Eintrag zur Hawker Siddeley Harrier

Bild folgt
102
Gebaute Exemplare
1.900 km
Reichweite

Geschichte

Ein britisches Flugzeug für die Marines

Das Marine Corps begann sich ernsthaft für die Harrier zu interessieren, etwa zu der Zeit, als 1969 die erste RAF-Staffel aufgestellt wurde, und dieses Interesse ermutigte Hawker Siddeley, die Entwicklung des Flugzeugs fortzusetzen. Trotz Vorbehalten im Kongress wegen des Zusammentreffens mehrerer Nahunterstützungsprogramme gelang es den Marines, den Kauf durchzusetzen.

Auslieferung und Anpassung

Die erste AV-8A wurde am 6. Januar 1971 auf dem Flugplatz Dunsfold in England abgenommen, die Erprobung begann am 26. Januar auf der Naval Air Station Patuxent River. Die Variante trat noch im selben Jahr bei den Angriffsstaffeln in Dienst. Neben dem Verzicht auf Magnesium und der amerikanischen Avionik wurde das Trägheitssystem Ferranti FE541 durch einen einfacheren Zielrechner ersetzt, um den Zyklus zwischen Einsätzen zu verkürzen, und die Martin-Baker-Sitze wichen den Stencel SEU-3A. Die meisten Maschinen wurden mit dem stärkeren Pegasus der GR.3 statt dem Triebwerk der GR.1 ausgeliefert.

Bordoperationen

Die Marines wollten den maritimen Einsatz des Flugzeugs möglichst früh erproben. Admiral Elmo Zumwalt förderte das Konzept der Sea Control Ship, eines leichten Trägers mit Harrier und Hubschraubern zur Ergänzung der großen Flugzeugträger; das amphibische Angriffsschiff USS Guam wurde zur Interim Sea Control Ship und operierte als solche zwischen 1971 und 1973, um die Grenzen dieser Idee auszuloten. 1976 waren vierzehn Harrier sechs Monate lang auf der USS Franklin D. Roosevelt eingeschifft, und die Erprobungen zeigten, dass das Flugzeug bei Wetterbedingungen operieren konnte, die konventionellen Trägerflugzeugen den Flug unmöglich machten.

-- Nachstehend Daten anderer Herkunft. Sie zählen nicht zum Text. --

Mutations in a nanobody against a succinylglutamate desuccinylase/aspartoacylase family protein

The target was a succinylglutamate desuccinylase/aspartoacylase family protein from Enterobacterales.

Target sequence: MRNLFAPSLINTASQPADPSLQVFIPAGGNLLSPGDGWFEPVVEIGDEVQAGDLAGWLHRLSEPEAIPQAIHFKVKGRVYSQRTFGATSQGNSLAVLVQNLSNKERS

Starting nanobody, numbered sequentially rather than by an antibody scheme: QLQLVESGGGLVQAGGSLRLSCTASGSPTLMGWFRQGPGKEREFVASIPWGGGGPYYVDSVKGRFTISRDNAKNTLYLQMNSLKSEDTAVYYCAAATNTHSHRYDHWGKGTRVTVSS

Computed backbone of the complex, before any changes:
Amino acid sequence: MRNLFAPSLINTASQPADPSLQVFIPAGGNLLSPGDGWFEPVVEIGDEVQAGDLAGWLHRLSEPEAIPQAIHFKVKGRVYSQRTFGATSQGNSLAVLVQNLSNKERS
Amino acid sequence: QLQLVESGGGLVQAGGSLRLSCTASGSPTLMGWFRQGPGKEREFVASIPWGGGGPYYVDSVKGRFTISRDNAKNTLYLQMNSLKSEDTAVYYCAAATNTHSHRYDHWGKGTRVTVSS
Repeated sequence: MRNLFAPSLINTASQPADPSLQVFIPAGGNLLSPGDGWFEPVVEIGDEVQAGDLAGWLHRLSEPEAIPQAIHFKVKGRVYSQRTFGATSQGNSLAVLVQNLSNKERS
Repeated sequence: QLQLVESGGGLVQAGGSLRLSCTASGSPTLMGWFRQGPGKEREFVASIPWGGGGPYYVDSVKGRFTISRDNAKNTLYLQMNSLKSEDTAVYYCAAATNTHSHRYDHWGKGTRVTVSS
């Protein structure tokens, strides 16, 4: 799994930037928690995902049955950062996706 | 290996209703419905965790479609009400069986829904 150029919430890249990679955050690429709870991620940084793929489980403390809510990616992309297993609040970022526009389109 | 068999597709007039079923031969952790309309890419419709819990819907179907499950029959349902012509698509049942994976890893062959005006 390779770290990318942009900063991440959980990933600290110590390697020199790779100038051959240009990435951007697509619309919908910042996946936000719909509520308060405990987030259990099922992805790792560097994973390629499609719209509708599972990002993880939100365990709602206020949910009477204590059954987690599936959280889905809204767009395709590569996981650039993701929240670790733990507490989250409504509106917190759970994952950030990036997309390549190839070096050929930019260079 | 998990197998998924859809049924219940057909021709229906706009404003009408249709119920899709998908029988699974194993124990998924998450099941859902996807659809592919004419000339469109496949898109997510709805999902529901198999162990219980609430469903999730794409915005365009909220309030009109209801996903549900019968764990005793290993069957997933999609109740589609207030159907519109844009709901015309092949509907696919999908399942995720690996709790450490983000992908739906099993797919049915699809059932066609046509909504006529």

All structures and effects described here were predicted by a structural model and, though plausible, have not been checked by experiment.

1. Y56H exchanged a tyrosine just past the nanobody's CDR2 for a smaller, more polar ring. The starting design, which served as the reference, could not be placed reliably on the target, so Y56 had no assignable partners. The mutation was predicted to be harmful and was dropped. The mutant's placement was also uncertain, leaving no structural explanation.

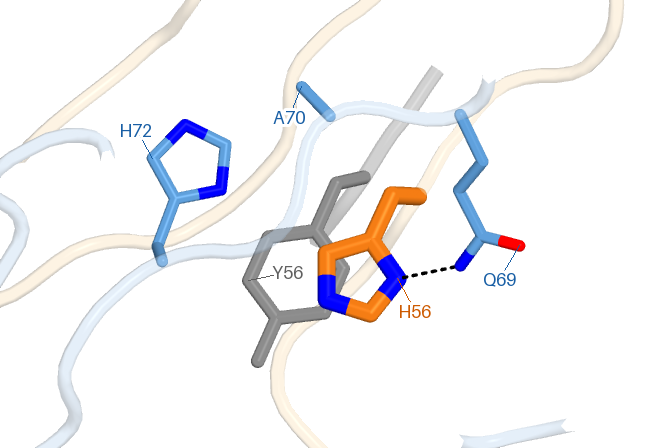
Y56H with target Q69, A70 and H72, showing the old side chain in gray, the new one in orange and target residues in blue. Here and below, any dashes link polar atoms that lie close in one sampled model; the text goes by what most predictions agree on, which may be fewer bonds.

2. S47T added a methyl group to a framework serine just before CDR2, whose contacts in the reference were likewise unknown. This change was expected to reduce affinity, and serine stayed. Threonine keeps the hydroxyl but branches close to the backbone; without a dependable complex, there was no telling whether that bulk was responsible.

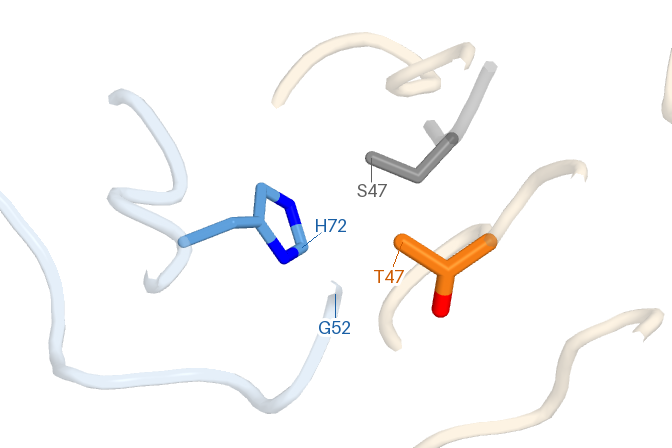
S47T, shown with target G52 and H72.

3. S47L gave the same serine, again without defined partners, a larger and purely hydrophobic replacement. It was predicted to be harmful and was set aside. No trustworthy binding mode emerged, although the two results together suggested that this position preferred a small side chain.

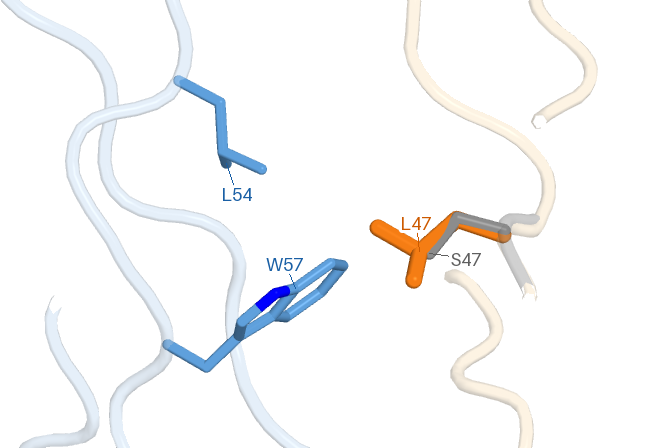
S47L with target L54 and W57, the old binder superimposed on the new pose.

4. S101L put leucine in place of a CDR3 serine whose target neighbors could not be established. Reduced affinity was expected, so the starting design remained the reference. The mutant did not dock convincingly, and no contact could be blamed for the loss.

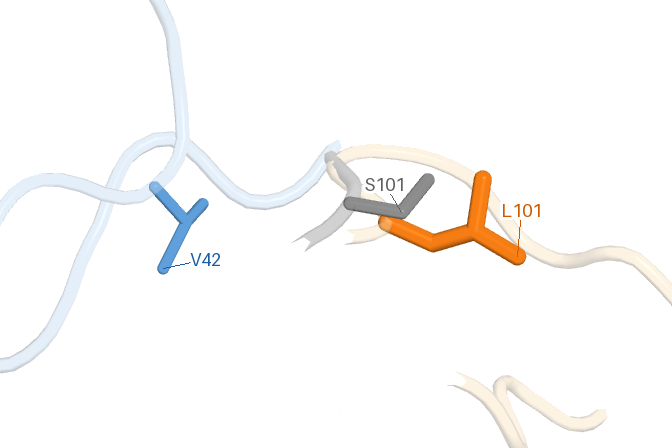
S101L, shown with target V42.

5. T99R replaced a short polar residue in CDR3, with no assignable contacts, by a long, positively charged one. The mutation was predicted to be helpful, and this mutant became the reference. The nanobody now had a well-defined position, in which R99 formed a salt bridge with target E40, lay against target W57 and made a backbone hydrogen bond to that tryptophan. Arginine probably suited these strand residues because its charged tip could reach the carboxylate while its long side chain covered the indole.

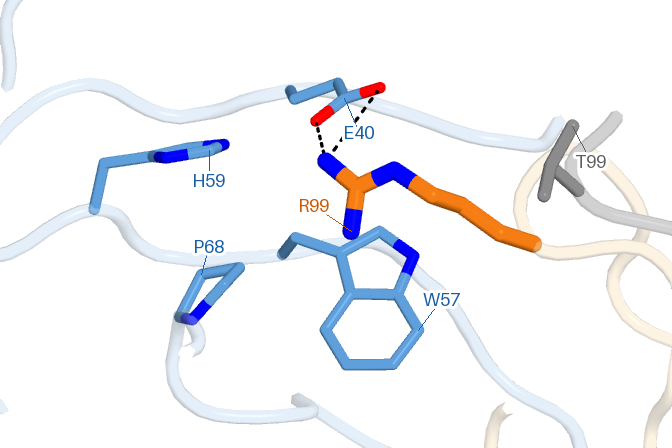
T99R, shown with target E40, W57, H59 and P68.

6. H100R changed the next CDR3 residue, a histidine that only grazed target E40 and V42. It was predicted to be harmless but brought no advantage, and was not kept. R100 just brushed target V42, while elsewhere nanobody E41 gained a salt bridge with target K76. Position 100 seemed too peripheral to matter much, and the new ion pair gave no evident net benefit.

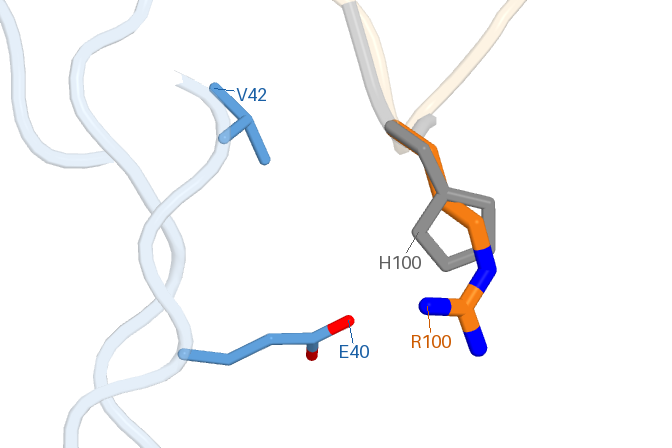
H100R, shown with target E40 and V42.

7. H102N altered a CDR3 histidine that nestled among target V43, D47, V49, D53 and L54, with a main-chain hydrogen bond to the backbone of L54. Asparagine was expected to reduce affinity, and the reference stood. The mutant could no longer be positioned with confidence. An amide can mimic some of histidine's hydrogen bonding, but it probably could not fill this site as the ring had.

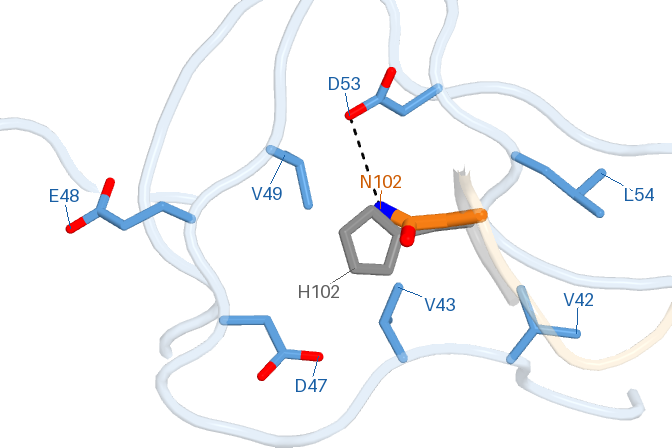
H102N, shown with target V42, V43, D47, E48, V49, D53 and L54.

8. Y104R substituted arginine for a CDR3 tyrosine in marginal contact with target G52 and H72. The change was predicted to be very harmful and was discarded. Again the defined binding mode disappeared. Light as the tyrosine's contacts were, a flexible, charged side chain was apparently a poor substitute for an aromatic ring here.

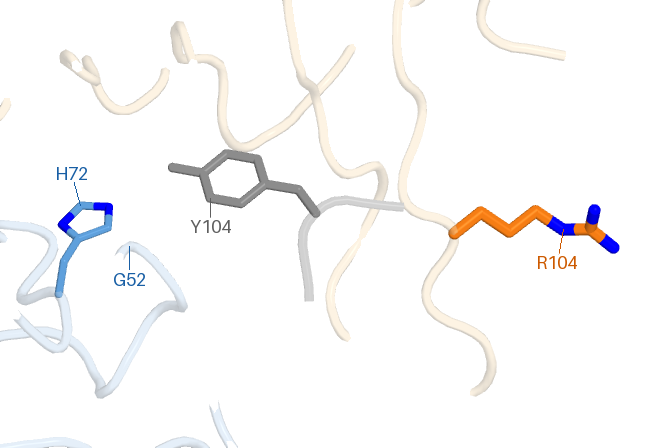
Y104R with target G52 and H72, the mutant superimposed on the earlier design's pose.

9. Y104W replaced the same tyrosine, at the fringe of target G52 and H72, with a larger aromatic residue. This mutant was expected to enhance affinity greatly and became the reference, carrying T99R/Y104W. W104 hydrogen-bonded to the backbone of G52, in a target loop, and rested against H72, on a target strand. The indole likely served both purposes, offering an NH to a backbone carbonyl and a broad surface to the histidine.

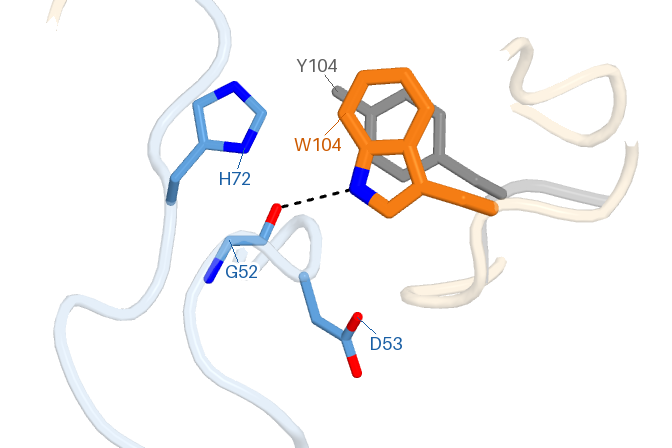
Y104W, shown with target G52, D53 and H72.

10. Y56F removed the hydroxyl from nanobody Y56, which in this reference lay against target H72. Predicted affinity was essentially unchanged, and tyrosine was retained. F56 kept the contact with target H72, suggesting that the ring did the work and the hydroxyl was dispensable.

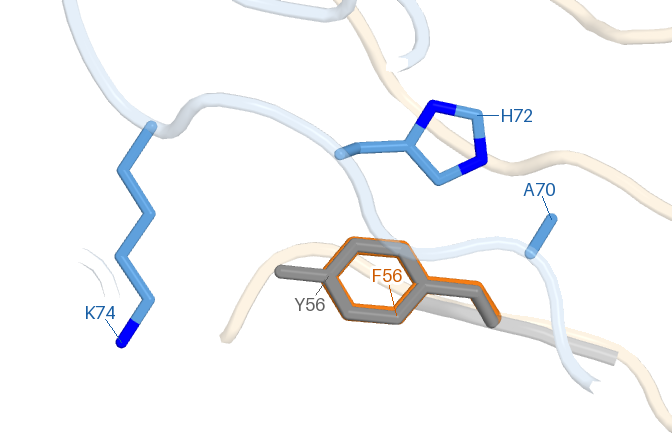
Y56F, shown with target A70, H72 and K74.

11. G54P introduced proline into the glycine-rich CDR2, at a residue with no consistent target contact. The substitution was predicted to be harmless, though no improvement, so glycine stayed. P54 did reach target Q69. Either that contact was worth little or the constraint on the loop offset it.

Vorgeschobene Basis und Luftkampf

Am Boden basierte das Einsatzkonzept der Marines auf Schnelligkeit: vorgeschobene Basen für ein bis vier Flugzeuge, in weniger als vierundzwanzig Stunden errichtet, etwa 20 Meilen (32 km) von der vordersten Kampflinie entfernt, mit einer permanenten Basis weiter zurück, um die 50 Meilen (80 km). Die Nähe vervielfachte die Einsatzrate und senkte den Treibstoffverbrauch. Simulierte Luftkämpfe gegen F-4 Phantom II lehrten die Piloten, das Schubvektor-Manöver im Flug (VIFF) zu nutzen, um den Gegner zu überraschen, und bewiesen, dass die Harrier auf kurze Distanz wirksam kämpfen konnte.

Bilanz

Der operative Erfolg der AV-8A trug dazu bei, die Skepsis gegenüber dem V/STOL-Konzept zu überwinden. Er hatte auch einen hohen Preis: zwischen den siebziger und achtziger Jahren gingen rund 40 AV-8A/C verloren, und etwa 30 Piloten kamen ums Leben. Ab 1979 begannen die überlebenden Maschinen, auf den Standard AV-8C modernisiert zu werden, und alle wurden 1987 mit der Ankunft der AV-8B Harrier II außer Dienst gestellt.